Prompt:
Leaving out every picture, transcribe the lines from the line that contains "User: Binder Glu32" to the end of the entries below, both ends included.

==================================================

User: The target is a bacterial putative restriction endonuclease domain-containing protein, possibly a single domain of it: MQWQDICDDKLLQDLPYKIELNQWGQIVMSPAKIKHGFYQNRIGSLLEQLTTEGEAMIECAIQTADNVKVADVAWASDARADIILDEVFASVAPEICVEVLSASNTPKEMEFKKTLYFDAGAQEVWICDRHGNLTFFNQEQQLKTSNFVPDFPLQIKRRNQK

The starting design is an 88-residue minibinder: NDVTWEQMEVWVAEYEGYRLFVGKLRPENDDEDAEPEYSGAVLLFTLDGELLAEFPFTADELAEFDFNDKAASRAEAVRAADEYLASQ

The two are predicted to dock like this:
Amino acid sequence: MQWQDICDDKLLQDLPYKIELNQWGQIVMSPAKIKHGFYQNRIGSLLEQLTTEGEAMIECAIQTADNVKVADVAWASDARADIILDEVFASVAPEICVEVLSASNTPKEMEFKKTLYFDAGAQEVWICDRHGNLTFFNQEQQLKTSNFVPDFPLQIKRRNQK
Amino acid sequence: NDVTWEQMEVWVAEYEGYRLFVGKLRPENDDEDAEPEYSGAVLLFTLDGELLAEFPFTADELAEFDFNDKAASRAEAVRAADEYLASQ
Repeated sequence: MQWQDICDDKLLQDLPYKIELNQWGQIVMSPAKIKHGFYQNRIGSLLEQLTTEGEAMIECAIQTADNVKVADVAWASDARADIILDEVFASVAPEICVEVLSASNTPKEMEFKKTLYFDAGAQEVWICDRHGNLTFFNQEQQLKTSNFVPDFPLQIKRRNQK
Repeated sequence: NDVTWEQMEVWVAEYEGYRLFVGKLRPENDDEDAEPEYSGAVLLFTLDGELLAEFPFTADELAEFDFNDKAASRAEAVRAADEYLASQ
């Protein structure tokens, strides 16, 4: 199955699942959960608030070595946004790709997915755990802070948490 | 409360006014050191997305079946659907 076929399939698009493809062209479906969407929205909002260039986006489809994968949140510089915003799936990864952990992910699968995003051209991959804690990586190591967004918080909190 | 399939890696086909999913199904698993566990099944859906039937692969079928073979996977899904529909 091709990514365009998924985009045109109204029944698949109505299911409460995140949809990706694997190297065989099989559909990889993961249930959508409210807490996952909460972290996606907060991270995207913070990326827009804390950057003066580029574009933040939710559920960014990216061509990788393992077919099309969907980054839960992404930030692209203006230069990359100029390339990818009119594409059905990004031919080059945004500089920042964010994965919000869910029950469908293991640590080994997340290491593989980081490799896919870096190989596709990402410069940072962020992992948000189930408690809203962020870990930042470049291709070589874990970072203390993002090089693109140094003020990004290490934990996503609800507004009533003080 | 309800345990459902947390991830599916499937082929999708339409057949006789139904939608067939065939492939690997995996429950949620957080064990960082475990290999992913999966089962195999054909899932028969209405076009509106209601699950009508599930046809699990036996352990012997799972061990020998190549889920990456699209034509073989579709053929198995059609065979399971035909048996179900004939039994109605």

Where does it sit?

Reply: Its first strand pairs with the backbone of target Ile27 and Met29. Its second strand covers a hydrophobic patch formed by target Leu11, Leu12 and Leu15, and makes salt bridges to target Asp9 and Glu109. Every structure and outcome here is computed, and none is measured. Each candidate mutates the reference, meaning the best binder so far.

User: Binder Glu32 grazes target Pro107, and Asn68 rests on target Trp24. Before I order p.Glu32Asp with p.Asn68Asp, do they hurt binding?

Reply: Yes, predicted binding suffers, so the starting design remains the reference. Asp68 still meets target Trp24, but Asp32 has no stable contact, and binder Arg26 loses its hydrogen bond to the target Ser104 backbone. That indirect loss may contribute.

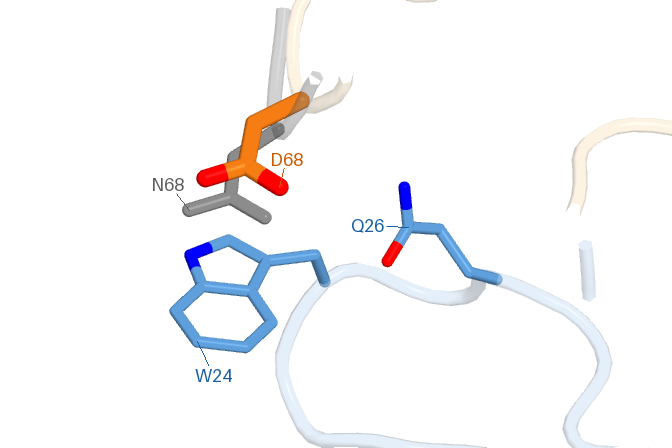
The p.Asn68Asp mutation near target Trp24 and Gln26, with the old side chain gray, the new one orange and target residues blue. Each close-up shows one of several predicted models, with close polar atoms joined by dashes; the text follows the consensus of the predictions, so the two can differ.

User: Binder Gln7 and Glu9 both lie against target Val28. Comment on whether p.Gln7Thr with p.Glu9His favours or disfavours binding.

==================================================

Exercise solution:
User: Binder Glu32 grazes target Pro107, and Asn68 rests on target Trp24. Before I order p.Glu32Asp with p.Asn68Asp, do they hurt binding?

Reply: Yes, predicted binding suffers, so the starting design remains the reference. Asp68 still meets target Trp24, but Asp32 has no stable contact, and binder Arg26 loses its hydrogen bond to the target Ser104 backbone. That indirect loss may contribute.

The p.Asn68Asp mutation near target Trp24 and Gln26, with the old side chain gray, the new one orange and target residues blue. Each close-up shows one of several predicted models, with close polar atoms joined by dashes; the text follows the consensus of the predictions, so the two can differ.

User: Binder Gln7 and Glu9 both lie against target Val28. Comment on whether p.Gln7Thr with p.Glu9His favours or disfavours binding.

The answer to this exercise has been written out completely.